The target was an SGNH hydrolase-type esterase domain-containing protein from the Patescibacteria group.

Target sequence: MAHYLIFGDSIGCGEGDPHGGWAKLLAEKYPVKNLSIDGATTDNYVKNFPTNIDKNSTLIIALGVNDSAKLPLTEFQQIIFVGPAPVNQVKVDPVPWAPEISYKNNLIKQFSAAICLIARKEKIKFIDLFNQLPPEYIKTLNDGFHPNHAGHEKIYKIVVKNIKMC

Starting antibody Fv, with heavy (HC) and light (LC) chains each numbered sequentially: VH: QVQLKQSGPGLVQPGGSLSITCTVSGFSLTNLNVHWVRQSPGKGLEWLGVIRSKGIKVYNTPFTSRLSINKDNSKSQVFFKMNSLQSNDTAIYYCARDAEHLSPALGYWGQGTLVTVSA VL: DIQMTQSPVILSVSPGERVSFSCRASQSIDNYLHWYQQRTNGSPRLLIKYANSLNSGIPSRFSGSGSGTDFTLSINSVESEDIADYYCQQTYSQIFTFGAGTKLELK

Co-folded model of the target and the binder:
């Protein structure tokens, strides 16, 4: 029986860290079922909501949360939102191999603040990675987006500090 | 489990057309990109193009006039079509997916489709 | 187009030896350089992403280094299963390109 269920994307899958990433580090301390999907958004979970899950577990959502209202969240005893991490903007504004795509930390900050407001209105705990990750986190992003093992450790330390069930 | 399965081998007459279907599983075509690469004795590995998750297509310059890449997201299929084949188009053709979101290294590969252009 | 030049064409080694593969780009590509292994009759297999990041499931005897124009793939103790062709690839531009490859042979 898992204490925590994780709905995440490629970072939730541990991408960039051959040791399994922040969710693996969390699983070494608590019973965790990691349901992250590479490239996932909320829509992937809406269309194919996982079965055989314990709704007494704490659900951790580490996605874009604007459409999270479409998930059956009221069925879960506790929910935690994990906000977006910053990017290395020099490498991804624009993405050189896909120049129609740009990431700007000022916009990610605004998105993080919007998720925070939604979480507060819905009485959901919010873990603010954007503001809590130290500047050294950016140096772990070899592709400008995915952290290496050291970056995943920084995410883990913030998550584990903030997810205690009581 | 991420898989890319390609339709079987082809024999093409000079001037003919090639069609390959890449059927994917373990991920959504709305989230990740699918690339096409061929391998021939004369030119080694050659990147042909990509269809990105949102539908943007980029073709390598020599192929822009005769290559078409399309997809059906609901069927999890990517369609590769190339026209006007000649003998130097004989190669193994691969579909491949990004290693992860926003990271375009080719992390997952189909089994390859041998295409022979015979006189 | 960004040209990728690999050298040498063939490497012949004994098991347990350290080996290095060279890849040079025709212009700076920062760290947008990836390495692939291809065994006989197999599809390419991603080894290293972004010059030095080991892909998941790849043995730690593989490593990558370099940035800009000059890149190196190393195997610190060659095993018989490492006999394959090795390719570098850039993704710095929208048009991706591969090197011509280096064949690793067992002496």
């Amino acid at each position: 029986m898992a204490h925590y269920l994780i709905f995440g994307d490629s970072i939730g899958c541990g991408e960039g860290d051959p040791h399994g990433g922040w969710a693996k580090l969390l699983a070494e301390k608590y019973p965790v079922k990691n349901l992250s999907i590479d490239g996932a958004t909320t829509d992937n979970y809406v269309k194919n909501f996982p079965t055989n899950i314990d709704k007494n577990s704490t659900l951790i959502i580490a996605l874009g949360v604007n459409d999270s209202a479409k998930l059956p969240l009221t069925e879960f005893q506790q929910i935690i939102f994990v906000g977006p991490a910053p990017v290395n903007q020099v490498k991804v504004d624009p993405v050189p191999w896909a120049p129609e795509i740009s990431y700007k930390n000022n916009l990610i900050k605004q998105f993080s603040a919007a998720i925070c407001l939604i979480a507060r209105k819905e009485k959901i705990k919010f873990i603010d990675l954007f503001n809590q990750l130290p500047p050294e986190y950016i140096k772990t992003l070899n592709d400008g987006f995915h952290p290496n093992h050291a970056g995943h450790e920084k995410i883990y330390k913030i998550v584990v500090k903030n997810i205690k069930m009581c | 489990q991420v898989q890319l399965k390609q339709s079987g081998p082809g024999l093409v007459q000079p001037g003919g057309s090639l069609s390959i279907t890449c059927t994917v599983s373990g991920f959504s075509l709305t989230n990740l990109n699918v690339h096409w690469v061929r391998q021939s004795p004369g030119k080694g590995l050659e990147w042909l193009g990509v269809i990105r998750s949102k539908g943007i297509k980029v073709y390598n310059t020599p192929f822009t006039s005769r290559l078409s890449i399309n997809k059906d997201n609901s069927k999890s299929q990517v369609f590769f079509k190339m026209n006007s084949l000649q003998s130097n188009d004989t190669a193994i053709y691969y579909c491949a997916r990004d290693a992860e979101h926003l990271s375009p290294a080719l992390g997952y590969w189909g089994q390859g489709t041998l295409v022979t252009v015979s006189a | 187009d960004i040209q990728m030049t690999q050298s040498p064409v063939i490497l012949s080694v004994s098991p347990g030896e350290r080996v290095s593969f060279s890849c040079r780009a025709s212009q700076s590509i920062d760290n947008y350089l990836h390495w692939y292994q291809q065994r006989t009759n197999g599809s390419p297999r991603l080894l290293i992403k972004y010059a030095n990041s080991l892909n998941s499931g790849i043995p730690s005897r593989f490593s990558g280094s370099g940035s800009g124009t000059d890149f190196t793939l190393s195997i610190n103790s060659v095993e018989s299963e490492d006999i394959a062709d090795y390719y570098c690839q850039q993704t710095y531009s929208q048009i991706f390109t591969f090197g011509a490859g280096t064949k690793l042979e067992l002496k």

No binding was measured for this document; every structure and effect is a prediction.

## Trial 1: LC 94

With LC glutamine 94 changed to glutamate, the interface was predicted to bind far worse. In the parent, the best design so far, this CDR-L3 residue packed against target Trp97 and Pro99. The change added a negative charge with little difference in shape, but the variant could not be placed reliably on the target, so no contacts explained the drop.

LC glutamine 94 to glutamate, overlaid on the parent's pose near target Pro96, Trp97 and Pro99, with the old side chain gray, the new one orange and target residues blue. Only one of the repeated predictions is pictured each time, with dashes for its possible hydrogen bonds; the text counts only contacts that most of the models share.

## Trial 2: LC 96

════════

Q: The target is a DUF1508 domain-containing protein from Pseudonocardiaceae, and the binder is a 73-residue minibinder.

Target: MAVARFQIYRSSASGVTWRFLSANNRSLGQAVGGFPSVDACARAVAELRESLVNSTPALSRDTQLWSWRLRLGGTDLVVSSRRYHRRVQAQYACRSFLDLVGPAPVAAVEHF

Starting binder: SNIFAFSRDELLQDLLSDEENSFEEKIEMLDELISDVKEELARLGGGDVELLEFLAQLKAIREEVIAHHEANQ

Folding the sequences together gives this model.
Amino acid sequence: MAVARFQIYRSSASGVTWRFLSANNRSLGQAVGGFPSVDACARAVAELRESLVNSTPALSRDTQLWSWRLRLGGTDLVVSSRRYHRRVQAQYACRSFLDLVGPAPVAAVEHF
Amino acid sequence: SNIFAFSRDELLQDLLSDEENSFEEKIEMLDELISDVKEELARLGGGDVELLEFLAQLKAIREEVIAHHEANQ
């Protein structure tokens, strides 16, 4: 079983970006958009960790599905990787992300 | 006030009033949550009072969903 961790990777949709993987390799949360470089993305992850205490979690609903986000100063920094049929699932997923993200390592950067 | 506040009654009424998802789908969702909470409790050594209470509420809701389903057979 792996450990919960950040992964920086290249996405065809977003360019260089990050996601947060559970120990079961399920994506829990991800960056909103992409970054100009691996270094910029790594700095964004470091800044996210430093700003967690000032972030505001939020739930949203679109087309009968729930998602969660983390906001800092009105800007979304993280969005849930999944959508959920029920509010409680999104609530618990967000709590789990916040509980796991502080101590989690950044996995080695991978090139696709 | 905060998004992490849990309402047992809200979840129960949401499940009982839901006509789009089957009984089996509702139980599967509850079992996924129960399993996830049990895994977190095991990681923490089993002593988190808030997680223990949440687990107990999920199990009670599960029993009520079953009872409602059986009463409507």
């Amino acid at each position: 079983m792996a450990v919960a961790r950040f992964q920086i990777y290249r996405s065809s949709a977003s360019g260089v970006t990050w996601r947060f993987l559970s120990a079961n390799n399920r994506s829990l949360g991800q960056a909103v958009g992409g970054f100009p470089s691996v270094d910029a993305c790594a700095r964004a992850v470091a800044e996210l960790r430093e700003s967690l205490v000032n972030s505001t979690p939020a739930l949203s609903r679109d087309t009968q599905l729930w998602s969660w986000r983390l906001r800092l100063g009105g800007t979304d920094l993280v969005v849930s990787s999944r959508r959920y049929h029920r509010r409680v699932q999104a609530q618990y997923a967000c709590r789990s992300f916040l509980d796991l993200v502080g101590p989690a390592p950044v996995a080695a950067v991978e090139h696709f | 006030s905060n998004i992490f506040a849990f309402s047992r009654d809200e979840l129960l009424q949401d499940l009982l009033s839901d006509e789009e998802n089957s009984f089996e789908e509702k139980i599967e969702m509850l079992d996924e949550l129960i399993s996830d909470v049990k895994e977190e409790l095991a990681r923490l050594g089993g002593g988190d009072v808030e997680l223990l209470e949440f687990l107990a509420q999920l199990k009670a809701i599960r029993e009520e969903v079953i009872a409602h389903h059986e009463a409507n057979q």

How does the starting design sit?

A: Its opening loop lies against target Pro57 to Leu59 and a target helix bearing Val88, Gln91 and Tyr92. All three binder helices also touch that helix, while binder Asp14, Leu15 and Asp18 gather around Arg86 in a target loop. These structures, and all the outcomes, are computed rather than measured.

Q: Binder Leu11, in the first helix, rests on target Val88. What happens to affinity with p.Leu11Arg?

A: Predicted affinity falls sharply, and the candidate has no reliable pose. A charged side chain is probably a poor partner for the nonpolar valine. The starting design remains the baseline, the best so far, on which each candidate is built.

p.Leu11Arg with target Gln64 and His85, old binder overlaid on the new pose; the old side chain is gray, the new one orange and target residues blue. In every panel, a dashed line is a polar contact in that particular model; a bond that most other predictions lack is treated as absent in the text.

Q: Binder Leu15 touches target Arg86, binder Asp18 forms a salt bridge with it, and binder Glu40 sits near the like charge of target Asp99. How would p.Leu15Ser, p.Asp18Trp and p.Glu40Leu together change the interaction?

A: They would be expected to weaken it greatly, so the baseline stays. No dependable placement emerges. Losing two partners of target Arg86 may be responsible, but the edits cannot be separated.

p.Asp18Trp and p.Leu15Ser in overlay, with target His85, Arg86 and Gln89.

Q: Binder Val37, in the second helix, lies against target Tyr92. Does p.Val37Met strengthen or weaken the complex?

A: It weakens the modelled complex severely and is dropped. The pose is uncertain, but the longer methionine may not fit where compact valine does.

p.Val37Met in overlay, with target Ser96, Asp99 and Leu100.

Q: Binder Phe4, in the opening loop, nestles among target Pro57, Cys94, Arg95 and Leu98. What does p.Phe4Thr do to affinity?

════════

Reprint exactly the lines above that start at the one with "How does the starting design sit?" and end at the one with "A: Predicted affinity", keeping both and adding none.

Solution:
How does the starting design sit?

A: Its opening loop lies against target Pro57 to Leu59 and a target helix bearing Val88, Gln91 and Tyr92. All three binder helices also touch that helix, while binder Asp14, Leu15 and Asp18 gather around Arg86 in a target loop. These structures, and all the outcomes, are computed rather than measured.

Q: Binder Leu11, in the first helix, rests on target Val88. What happens to affinity with p.Leu11Arg?

A: Predicted affinity falls sharply, and the candidate has no reliable pose. A charged side chain is probably a poor partner for the nonpolar valine. The starting design remains the baseline, the best so far, on which each candidate is built.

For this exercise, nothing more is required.